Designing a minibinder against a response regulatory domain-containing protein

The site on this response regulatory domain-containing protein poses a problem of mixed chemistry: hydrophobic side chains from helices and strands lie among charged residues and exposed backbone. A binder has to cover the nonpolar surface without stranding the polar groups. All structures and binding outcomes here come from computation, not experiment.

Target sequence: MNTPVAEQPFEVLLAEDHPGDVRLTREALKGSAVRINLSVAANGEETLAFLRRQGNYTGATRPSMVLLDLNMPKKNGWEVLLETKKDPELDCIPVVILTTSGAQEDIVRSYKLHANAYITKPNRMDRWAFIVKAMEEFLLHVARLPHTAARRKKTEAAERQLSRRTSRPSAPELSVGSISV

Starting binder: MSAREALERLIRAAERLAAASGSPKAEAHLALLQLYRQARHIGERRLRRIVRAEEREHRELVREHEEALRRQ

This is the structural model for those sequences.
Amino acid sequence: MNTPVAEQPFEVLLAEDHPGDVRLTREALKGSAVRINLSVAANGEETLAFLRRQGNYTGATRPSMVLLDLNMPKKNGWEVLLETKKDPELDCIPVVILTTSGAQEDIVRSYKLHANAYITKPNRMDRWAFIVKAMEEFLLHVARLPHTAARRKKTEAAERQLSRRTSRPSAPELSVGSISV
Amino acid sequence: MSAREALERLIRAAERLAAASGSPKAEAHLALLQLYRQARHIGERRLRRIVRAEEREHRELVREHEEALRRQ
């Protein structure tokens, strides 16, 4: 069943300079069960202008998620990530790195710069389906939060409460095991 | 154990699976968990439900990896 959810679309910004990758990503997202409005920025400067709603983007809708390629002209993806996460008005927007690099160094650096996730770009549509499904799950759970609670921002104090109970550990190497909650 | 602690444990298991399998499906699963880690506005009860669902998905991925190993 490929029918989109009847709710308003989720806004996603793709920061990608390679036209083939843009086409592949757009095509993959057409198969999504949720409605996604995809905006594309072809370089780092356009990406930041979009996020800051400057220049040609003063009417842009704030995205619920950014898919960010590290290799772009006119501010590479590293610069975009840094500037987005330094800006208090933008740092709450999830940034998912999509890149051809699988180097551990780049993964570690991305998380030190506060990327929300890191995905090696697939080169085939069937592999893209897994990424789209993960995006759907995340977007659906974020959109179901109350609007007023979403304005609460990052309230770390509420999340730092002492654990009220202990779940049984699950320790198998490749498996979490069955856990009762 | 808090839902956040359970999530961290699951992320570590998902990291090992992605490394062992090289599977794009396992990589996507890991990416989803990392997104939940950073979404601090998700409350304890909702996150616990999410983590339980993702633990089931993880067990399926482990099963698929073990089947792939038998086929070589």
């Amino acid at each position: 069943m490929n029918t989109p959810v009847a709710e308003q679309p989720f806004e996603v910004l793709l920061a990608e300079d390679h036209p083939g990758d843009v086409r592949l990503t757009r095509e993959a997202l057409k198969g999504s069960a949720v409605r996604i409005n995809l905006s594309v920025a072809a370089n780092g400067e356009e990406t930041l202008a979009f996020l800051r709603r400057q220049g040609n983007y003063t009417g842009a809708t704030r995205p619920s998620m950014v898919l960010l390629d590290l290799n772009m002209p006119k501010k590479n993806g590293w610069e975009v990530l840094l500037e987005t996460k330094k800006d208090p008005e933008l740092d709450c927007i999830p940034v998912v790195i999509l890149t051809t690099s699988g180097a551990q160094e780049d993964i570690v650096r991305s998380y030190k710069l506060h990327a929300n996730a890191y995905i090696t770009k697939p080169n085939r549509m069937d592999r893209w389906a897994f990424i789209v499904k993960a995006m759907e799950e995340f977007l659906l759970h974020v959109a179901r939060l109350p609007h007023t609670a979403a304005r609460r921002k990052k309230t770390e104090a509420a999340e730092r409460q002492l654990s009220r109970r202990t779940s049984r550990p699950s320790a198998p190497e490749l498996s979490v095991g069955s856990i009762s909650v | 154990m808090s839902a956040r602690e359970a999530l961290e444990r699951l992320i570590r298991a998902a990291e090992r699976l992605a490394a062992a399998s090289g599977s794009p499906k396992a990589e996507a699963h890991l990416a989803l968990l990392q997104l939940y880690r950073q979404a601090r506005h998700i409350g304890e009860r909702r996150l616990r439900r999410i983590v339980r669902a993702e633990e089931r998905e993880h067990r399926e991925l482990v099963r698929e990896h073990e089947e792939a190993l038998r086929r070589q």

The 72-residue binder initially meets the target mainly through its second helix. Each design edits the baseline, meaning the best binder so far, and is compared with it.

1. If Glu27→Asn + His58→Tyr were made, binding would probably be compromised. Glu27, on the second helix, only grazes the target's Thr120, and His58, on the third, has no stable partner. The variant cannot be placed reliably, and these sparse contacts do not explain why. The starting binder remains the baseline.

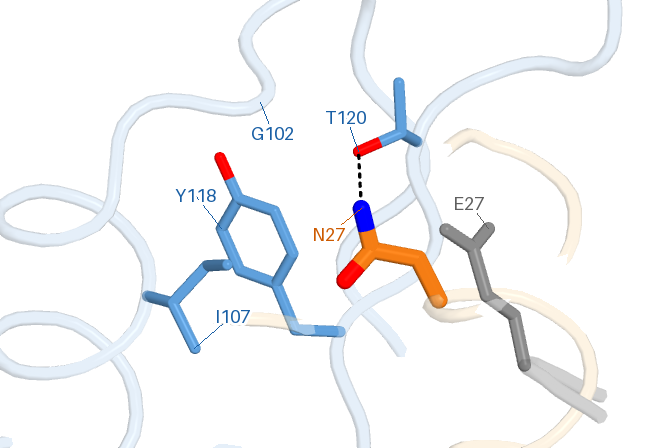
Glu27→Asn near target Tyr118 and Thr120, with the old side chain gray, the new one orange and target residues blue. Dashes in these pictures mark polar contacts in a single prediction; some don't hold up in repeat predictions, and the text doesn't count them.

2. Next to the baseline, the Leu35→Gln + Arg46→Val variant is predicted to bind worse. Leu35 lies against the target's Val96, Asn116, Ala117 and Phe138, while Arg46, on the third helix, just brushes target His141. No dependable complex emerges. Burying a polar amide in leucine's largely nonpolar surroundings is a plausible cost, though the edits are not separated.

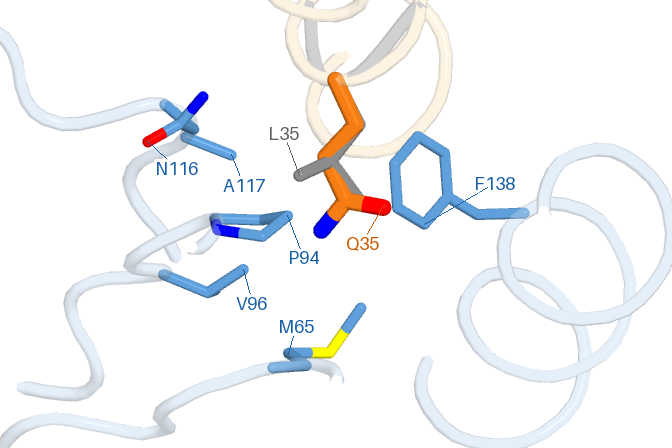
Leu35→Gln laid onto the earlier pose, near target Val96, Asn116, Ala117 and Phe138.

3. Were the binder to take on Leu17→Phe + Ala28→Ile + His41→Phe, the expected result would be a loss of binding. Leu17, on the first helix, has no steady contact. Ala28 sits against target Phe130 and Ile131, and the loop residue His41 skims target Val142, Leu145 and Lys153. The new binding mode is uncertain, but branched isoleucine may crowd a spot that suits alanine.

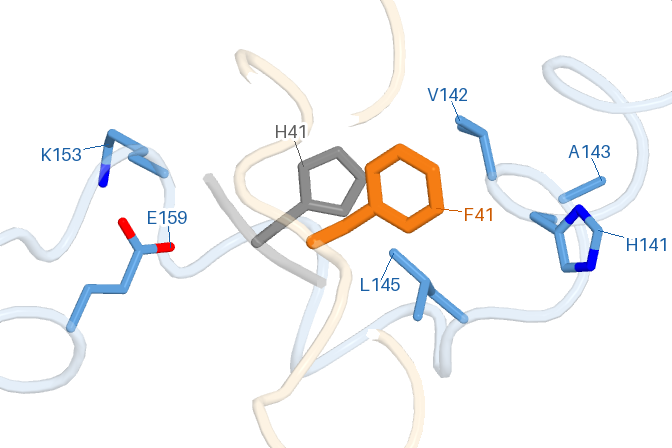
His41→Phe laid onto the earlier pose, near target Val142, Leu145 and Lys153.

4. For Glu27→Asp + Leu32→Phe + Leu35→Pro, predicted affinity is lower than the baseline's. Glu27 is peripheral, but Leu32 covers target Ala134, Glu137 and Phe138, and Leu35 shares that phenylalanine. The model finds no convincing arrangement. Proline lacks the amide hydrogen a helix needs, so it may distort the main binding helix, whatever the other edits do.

◆ ◆ ◆ ◆

Would you copy out each line of the records above where the word "baseline" occurs?

Task result →
The 72-residue binder initially meets the target mainly through its second helix. Each design edits the baseline, meaning the best binder so far, and is compared with it.
1. If Glu27→Asn + His58→Tyr were made, binding would probably be compromised. Glu27, on the second helix, only grazes the target's Thr120, and His58, on the third, has no stable partner. The variant cannot be placed reliably, and these sparse contacts do not explain why. The starting binder remains the baseline.
2. Next to the baseline, the Leu35→Gln + Arg46→Val variant is predicted to bind worse. Leu35 lies against the target's Val96, Asn116, Ala117 and Phe138, while Arg46, on the third helix, just brushes target His141. No dependable complex emerges. Burying a polar amide in leucine's largely nonpolar surroundings is a plausible cost, though the edits are not separated.
4. For Glu27→Asp + Leu32→Phe + Leu35→Pro, predicted affinity is lower than the baseline's. Glu27 is peripheral, but Leu32 covers target Ala134, Glu137 and Phe138, and Leu35 shares that phenylalanine. The model finds no convincing arrangement. Proline lacks the amide hydrogen a helix needs, so it may distort the main binding helix, whatever the other edits do.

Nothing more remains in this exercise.